Marketers, data scientists, measurement tools, and even dashboards play as some of these AI enabled tools continue to grow and the role of marketers shift.
Frederik Skantze (22:06)
Yeah, no, absolutely. So the role of the marketer in AI is shifting. We already talked about how Google and Meta and TikTok’s AI is handling the bidding. Search is going be these gen AI tools going forward. That’s changing massively. We’re seeing less search traffic that you can buy. And then, of course, automated image generation for ads, automated
copy for content marketing, B2B lead gen automated with agents, that’s going to happen. But ultimately, you still have to attribute your marketing spend to what your results are. As I said, that’s a really hard data science, machine learning, AI problem that doesn’t go away. And we’re going to continue to evolve that and continue to solve that. And whether it is a
marketer who does the marketing or an AI that uses it, they still need to know the impact of what they do and relative to the cost.
Greg Kihlstrom (23:12)
Yeah, absolutely. Well, Frederick, thanks so much for joining today. One last question for you before we wrap up. What do you do to stay agile in your role and how do you find a way to do it consistently?
Frederik Skantze (23:24)
Yeah, that’s a great question. I mean, I definitely feel a lot of that right now with the world changing so fast. But at same time, 30 years ago when I did my master’s at MIT, I did it in AI and adaptive systems. It feels a little bit like coming home. But when you do a scale up, one of the most important things you can do is keep learning. The company grows, it changes, you have to learn. The industry changes, technology changes. So you have to keep learning. That is over 20 years of having done this. That is what I do.

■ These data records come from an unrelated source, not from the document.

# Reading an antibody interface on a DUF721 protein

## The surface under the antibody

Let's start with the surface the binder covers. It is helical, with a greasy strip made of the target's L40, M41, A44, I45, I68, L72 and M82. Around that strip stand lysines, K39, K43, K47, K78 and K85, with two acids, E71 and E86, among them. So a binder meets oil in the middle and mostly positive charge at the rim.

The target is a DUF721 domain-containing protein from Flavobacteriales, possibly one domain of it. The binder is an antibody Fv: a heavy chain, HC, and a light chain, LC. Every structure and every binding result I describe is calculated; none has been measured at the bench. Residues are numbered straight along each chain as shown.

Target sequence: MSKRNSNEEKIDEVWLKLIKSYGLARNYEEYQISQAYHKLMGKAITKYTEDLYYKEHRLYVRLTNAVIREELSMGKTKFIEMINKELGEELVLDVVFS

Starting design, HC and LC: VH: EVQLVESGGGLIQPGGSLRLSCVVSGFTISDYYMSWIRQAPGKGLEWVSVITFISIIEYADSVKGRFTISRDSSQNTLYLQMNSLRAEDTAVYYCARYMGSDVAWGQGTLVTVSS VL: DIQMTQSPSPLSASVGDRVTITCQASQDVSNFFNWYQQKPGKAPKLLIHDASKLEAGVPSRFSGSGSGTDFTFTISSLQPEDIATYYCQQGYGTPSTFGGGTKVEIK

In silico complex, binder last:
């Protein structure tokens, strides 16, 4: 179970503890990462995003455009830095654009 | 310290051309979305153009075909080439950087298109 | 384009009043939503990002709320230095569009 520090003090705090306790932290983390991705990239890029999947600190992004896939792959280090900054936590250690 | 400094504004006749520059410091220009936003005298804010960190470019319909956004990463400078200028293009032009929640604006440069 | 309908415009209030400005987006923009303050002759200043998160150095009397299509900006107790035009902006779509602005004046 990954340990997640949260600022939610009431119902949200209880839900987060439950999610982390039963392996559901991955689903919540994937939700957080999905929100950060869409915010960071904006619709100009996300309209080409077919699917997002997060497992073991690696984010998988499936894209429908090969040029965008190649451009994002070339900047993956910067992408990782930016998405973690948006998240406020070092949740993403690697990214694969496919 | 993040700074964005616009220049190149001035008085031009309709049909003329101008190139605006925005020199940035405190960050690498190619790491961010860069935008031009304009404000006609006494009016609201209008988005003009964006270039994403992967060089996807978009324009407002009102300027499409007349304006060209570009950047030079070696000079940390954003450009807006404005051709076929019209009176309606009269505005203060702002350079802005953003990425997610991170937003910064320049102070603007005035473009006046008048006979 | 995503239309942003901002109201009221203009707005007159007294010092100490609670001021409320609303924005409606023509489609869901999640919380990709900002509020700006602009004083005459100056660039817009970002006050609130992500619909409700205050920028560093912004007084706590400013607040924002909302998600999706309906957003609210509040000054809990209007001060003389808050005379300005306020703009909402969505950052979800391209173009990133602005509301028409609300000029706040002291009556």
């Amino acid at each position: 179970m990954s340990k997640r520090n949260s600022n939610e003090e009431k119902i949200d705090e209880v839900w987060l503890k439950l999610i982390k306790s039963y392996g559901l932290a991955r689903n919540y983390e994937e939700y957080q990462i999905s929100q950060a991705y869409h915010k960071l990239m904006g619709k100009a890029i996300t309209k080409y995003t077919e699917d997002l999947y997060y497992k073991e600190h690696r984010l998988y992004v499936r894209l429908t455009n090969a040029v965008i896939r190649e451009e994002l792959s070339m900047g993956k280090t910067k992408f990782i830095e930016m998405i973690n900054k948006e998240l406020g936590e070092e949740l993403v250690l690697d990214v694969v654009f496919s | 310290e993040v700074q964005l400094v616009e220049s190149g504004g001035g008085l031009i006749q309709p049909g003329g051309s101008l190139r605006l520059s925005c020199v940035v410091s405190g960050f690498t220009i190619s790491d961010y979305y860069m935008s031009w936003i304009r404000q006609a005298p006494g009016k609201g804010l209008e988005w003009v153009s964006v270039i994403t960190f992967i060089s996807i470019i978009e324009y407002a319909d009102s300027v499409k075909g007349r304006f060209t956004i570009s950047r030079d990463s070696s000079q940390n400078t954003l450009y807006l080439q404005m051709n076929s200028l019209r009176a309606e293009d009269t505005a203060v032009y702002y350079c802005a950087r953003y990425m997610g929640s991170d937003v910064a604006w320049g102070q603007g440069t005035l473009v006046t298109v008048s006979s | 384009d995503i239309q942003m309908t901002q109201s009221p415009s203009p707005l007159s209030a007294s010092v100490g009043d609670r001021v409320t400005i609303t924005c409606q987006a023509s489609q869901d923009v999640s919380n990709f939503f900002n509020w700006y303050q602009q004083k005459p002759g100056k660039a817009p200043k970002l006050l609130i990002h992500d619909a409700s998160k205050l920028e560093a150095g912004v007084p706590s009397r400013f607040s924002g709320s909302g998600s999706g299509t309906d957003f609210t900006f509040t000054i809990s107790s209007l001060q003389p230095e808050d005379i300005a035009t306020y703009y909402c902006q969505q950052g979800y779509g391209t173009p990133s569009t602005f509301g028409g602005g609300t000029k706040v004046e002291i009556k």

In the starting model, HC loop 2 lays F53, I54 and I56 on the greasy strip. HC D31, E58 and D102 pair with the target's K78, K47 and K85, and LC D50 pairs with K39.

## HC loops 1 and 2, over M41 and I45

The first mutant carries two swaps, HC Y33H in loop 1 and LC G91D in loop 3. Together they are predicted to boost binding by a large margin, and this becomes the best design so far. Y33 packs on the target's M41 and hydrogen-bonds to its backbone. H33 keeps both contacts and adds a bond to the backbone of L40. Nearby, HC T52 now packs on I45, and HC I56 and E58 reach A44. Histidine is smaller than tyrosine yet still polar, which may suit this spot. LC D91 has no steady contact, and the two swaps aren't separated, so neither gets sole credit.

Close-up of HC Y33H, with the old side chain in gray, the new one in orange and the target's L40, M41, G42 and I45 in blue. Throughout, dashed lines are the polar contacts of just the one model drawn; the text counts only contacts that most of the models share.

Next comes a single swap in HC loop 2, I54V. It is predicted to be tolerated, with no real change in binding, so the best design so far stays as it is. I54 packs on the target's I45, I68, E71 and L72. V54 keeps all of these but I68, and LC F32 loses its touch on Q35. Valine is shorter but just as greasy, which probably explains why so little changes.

Now, the other thing to be agile in my role as a CEO is actually get the company to be agile. That is actually much harder. And when we were 30 people, we were really agile. And as we then grew to like 150, 200 people, we got much slower. And that really worried me. We had this bottom-up culture and it kind of was really hard to make bigger shifts and find big mountains. And so I spent the last sort of two, three years rebuilding the operating model of the company to balance bottom up with top down strategic planning and also sort of setting top priorities for the company and an ability to sort of really get everybody to row in the same direction. And that’s really been transformational. That combination has caused us to be probably twice as fast as we were three years ago. ⁓ So that is really, that’s really been my focus on Agility.